**Directions for this task:** The result should be an exact copy of the lines from the one with "L63G laid onto" through the last line of the data below, both included.

Listed records Start Marker

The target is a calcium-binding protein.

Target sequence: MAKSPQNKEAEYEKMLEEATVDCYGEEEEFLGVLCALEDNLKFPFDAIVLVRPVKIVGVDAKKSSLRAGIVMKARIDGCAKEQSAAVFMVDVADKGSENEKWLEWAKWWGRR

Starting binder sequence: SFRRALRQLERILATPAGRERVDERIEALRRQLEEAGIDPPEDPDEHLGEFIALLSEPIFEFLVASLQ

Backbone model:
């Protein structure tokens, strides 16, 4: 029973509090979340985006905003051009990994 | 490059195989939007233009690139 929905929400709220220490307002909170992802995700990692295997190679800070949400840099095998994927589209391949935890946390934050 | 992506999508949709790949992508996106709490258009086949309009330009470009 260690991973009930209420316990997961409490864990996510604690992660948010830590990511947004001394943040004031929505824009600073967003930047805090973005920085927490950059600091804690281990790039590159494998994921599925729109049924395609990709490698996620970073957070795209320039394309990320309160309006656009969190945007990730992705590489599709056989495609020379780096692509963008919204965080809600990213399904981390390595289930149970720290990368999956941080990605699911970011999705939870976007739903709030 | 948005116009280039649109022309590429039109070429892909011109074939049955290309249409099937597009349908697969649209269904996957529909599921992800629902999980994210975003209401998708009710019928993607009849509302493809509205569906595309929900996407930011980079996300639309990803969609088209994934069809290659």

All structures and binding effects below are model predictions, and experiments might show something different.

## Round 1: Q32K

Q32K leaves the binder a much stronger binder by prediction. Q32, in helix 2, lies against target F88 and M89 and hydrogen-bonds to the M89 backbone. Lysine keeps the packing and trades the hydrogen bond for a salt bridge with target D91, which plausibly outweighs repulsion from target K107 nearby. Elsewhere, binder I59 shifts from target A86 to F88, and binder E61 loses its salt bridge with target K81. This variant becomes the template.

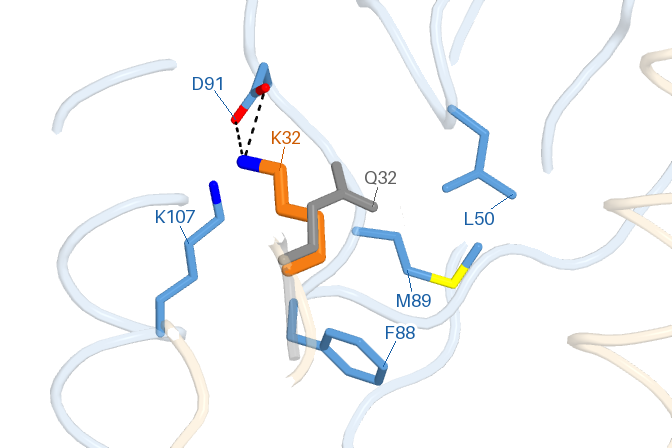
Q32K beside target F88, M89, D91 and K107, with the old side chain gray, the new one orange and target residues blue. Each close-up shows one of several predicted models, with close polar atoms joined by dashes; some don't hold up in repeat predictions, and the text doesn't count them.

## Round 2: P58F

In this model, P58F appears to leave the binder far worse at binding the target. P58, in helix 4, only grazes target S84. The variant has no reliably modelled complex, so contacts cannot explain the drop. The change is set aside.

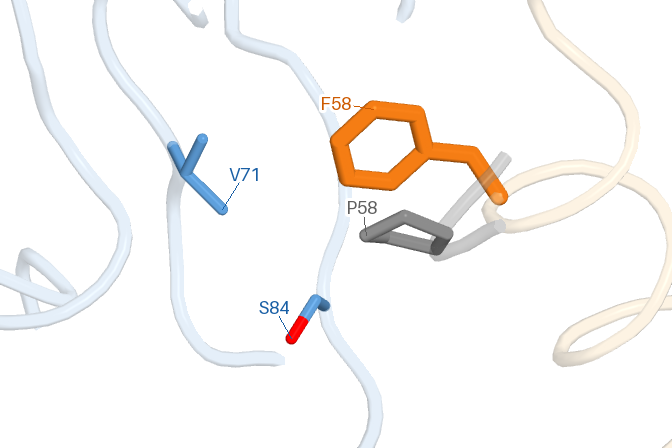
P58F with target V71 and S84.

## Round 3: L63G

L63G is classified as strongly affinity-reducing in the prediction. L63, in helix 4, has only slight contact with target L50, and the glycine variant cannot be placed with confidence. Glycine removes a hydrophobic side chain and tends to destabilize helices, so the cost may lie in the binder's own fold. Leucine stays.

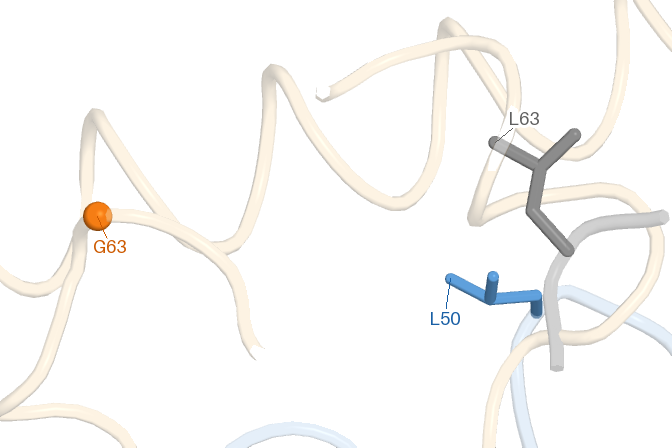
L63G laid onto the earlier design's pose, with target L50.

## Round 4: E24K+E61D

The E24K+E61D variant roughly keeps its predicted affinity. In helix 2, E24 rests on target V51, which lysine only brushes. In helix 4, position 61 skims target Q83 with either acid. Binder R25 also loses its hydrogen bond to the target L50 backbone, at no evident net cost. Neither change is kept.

Listed records End Marker

**Response to this task:**
L63G laid onto the earlier design's pose, with target L50.

## Round 4: E24K+E61D

The E24K+E61D variant roughly keeps its predicted affinity. In helix 2, E24 rests on target V51, which lysine only brushes. In helix 4, position 61 skims target Q83 with either acid. Binder R25 also loses its hydrogen bond to the target L50 backbone, at no evident net cost. Neither change is kept.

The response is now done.